Expansion by Contraction
There are other ways of using expansions to make challenges more difficult. One method I like a lot is what I call the expansion by contraction. It's an oxymoronic term, but it captures the idea well. Let's take a look at one:
What I've done here is to contract the amount of safe space between Mario and the Thwomp. It's clearly a numerical increase in difficulty based on the first challenge in the level, so we still call it an expansion, even though it's reducing something. Almost always, expansions by contraction are executed by reducing the space between Mario and some danger. Sometimes it's done by moving closer to the danger, and sometimes it's done by reducing the size of a platform; it all depends on context.
The biggest danger in the expansion by contraction is contracting too much, so that the player simply cannot get through the challenge without taking damage. My last challenge does this: the final Thwomp is so close to the ground that Mario must end up being hit by it if he tries to run past them all.
This brings up two very important points about the use of expansions.
The first point is that there is a limit on how much a design element can expand numerically.

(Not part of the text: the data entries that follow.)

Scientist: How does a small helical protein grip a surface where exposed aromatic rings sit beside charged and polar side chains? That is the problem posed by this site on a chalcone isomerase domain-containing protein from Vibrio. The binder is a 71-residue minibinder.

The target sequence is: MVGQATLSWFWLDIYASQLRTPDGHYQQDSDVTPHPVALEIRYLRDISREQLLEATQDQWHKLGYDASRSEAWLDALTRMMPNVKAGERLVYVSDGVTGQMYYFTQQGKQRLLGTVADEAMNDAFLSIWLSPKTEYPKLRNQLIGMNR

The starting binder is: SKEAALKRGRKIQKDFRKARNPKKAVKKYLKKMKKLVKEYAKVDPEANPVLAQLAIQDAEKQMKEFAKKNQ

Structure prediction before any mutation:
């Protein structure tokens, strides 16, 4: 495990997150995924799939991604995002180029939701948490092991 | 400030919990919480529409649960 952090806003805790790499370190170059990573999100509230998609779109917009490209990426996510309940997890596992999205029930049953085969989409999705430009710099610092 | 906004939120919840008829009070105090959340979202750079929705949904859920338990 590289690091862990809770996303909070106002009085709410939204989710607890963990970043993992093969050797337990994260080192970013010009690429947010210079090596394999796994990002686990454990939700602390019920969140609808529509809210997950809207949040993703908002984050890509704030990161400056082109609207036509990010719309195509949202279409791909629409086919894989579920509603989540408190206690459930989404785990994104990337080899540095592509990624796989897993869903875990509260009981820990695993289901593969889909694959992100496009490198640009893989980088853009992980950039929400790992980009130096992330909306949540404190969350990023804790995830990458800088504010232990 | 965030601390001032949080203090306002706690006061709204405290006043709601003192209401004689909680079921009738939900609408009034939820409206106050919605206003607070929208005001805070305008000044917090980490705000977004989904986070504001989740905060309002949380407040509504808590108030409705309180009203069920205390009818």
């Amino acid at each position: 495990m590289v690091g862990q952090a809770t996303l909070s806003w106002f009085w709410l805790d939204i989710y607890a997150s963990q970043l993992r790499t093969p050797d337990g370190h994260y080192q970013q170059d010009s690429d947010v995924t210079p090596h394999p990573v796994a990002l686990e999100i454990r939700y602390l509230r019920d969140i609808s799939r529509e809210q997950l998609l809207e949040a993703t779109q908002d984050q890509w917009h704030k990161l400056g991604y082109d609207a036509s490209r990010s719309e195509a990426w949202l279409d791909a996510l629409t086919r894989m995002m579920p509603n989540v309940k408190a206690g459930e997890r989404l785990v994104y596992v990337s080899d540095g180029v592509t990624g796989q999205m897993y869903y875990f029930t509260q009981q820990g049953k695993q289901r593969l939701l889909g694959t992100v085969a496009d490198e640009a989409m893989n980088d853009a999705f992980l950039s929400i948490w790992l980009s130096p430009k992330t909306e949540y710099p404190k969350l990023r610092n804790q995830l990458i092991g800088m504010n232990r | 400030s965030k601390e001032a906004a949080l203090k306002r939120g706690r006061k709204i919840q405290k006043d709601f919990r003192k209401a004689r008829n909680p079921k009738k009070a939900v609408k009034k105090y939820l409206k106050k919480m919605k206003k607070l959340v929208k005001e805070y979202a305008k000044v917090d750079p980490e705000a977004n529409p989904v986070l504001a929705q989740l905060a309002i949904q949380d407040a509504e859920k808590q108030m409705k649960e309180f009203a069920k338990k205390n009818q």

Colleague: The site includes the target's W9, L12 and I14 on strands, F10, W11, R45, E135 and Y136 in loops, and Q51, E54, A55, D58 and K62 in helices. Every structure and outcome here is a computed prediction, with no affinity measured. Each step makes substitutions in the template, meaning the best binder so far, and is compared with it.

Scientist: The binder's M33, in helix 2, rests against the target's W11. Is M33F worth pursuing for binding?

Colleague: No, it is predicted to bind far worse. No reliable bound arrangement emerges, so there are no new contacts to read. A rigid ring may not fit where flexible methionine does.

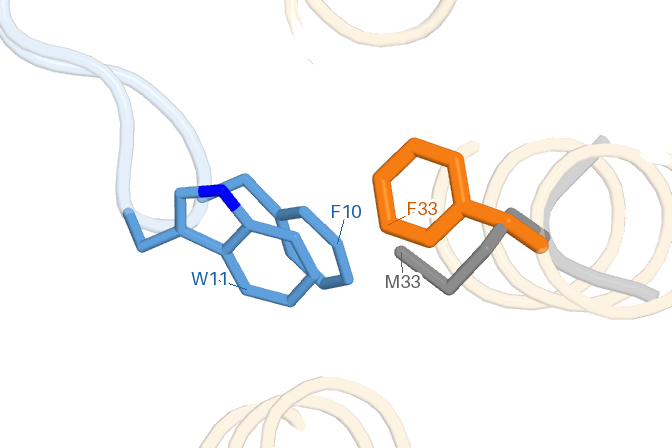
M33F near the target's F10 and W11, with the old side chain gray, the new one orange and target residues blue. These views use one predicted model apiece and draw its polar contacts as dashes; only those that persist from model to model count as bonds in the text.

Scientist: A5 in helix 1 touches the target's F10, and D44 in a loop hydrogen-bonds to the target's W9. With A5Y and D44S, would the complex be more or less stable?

Eventually, the pits will be too wide, the enemies too many, or the safe spaces too narrow. If you want to design your level up to the maximum threshold of expandability, it’s probably a good idea to design backwards, starting from the maximum and working back towards a smaller beginning.
That said, the other important thing to know about expansions is that sometimes they’re just psychological. In the last challenge I showed you, the first three Thwomps will not actually reach Mario if he remains at full speed, so the danger isn’t that great. If the player feels like they’ve just done something flashy and complicated, then the level has done its job well enough.
Conclusion and Tips
This was a long and somewhat winding article, so I’d like to reiterate some of the main points here. The overall point is that although there are clear, repeatable strategies for developing level content, those strategies do not produce perfectly predictable content. Really, this is a good thing, because it means that the CCST framework still offers plenty of room for creativity. The framework isn’t about making paint-by-numbers levels; it’s about organizing your content so levels can be both coherent and challenging.
- A handful of mechanics are enough to fill an entire level if you mix and match your design elements. My level had only six different types of obstacles in it, but I actually ran out of room before I was even close to exhausting the possibilities.
- Introduce and use several different evolutions of your main design idea.
- You can stack the different evolutionary branches of your level up, but be careful about stacking too many at once. Usually, any two evolutions can be made to work together, but once you hit three, you should make sure it’s not too difficult or time-consuming to play through.
- Expansions are numerical in nature, but the player’s experience of an expansion will not usually match the expansion perfectly. That is, if you double something, it’s not going to make the challenge twice as hard. It could be 10% harder or 400% harder; it depends on what you’re expanding.
- There is an absolute limit on how much any design element can be expanded. If you want to push this limit in your level, consider designing backwards.
- Remember that a player’s subjective experience of your game doesn’t have to match the nuts-and-bolts numbers of it. If something feels more challenging than it really was, you may have achieved your design goals.
Nintendo created several games using this method, or a slightly modified version of it. What’s more, the CCST framework (evolutions and expansions) appears in lots of other kinds of games, not just Nintendo titles or platformers. At the end of the day, this method is just a means of organizing your content, not of changing the voice of your game.